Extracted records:
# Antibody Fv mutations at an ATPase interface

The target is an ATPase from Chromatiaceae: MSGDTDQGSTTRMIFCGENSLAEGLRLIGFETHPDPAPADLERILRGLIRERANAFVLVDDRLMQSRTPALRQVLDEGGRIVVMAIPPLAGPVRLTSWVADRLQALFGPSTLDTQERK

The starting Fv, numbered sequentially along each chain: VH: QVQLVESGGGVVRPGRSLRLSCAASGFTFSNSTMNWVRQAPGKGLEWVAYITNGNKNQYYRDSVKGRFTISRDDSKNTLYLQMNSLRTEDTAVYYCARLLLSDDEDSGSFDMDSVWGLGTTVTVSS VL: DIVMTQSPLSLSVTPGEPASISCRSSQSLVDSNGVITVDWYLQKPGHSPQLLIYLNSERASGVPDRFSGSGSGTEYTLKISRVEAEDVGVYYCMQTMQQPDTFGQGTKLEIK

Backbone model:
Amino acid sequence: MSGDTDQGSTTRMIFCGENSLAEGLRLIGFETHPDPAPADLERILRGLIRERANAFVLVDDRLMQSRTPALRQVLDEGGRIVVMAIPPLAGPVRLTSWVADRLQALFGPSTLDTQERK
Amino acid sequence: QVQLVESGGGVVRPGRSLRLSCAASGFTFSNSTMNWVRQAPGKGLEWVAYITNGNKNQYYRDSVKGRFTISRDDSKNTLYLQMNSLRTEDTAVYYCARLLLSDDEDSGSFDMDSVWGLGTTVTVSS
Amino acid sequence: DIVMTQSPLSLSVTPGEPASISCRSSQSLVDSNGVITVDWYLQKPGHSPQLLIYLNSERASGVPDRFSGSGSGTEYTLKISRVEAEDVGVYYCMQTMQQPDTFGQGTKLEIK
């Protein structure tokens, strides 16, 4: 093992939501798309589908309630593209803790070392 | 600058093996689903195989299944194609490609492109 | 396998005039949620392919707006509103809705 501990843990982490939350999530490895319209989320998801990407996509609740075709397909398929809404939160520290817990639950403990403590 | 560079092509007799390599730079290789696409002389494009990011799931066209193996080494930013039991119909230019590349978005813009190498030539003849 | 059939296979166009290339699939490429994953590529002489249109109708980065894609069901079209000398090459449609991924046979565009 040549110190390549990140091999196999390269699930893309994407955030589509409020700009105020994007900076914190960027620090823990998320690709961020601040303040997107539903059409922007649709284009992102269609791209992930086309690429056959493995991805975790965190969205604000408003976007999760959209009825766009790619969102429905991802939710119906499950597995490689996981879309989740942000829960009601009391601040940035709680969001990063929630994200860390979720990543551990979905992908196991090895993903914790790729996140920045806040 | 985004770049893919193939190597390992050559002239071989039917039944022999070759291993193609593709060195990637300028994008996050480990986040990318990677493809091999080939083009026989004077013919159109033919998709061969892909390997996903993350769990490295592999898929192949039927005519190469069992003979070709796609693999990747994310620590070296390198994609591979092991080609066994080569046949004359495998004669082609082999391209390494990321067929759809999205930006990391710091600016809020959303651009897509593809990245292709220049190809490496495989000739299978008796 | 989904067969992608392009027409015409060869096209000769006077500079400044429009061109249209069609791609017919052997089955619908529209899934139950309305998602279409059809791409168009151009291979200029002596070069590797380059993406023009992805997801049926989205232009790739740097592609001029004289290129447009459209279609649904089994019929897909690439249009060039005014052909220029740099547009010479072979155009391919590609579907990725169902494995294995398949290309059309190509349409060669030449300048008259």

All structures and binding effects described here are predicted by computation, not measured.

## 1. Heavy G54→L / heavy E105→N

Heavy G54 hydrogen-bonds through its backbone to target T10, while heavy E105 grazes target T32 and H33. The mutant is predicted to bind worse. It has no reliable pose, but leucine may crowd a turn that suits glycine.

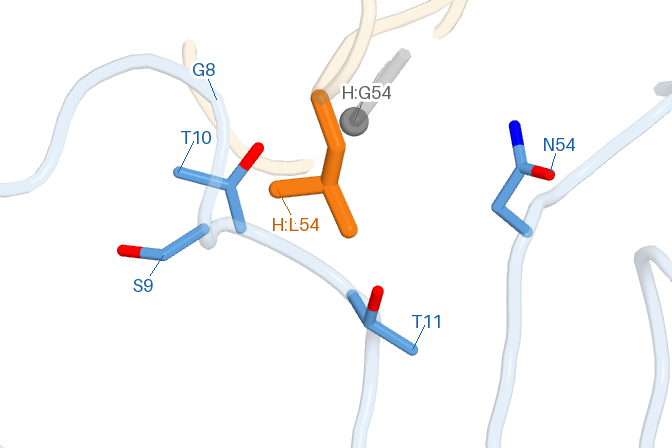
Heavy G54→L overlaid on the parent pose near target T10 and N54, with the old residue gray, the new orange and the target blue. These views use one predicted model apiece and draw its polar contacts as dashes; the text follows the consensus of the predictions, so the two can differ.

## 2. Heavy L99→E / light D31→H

▶ **PROBLEM DETAILS**: I need the entries printed exactly, with each picture left out.

▶ **COMPLETED EXERCISE**:
# Antibody Fv mutations at an ATPase interface

The target is an ATPase from Chromatiaceae: MSGDTDQGSTTRMIFCGENSLAEGLRLIGFETHPDPAPADLERILRGLIRERANAFVLVDDRLMQSRTPALRQVLDEGGRIVVMAIPPLAGPVRLTSWVADRLQALFGPSTLDTQERK

The starting Fv, numbered sequentially along each chain: VH: QVQLVESGGGVVRPGRSLRLSCAASGFTFSNSTMNWVRQAPGKGLEWVAYITNGNKNQYYRDSVKGRFTISRDDSKNTLYLQMNSLRTEDTAVYYCARLLLSDDEDSGSFDMDSVWGLGTTVTVSS VL: DIVMTQSPLSLSVTPGEPASISCRSSQSLVDSNGVITVDWYLQKPGHSPQLLIYLNSERASGVPDRFSGSGSGTEYTLKISRVEAEDVGVYYCMQTMQQPDTFGQGTKLEIK

Backbone model:
Amino acid sequence: MSGDTDQGSTTRMIFCGENSLAEGLRLIGFETHPDPAPADLERILRGLIRERANAFVLVDDRLMQSRTPALRQVLDEGGRIVVMAIPPLAGPVRLTSWVADRLQALFGPSTLDTQERK
Amino acid sequence: QVQLVESGGGVVRPGRSLRLSCAASGFTFSNSTMNWVRQAPGKGLEWVAYITNGNKNQYYRDSVKGRFTISRDDSKNTLYLQMNSLRTEDTAVYYCARLLLSDDEDSGSFDMDSVWGLGTTVTVSS
Amino acid sequence: DIVMTQSPLSLSVTPGEPASISCRSSQSLVDSNGVITVDWYLQKPGHSPQLLIYLNSERASGVPDRFSGSGSGTEYTLKISRVEAEDVGVYYCMQTMQQPDTFGQGTKLEIK
């Protein structure tokens, strides 16, 4: 093992939501798309589908309630593209803790070392 | 600058093996689903195989299944194609490609492109 | 396998005039949620392919707006509103809705 501990843990982490939350999530490895319209989320998801990407996509609740075709397909398929809404939160520290817990639950403990403590 | 560079092509007799390599730079290789696409002389494009990011799931066209193996080494930013039991119909230019590349978005813009190498030539003849 | 059939296979166009290339699939490429994953590529002489249109109708980065894609069901079209000398090459449609991924046979565009 040549110190390549990140091999196999390269699930893309994407955030589509409020700009105020994007900076914190960027620090823990998320690709961020601040303040997107539903059409922007649709284009992102269609791209992930086309690429056959493995991805975790965190969205604000408003976007999760959209009825766009790619969102429905991802939710119906499950597995490689996981879309989740942000829960009601009391601040940035709680969001990063929630994200860390979720990543551990979905992908196991090895993903914790790729996140920045806040 | 985004770049893919193939190597390992050559002239071989039917039944022999070759291993193609593709060195990637300028994008996050480990986040990318990677493809091999080939083009026989004077013919159109033919998709061969892909390997996903993350769990490295592999898929192949039927005519190469069992003979070709796609693999990747994310620590070296390198994609591979092991080609066994080569046949004359495998004669082609082999391209390494990321067929759809999205930006990391710091600016809020959303651009897509593809990245292709220049190809490496495989000739299978008796 | 989904067969992608392009027409015409060869096209000769006077500079400044429009061109249209069609791609017919052997089955619908529209899934139950309305998602279409059809791409168009151009291979200029002596070069590797380059993406023009992805997801049926989205232009790739740097592609001029004289290129447009459209279609649904089994019929897909690439249009060039005014052909220029740099547009010479072979155009391919590609579907990725169902494995294995398949290309059309190509349409060669030449300048008259």

All structures and binding effects described here are predicted by computation, not measured.

## 1. Heavy G54→L / heavy E105→N

Heavy G54 hydrogen-bonds through its backbone to target T10, while heavy E105 grazes target T32 and H33. The mutant is predicted to bind worse. It has no reliable pose, but leucine may crowd a turn that suits glycine.

Heavy G54→L overlaid on the parent pose near target T10 and N54, with the old residue gray, the new orange and the target blue. These views use one predicted model apiece and draw its polar contacts as dashes; the text follows the consensus of the predictions, so the two can differ.

## 2. Heavy L99→E / light D31→H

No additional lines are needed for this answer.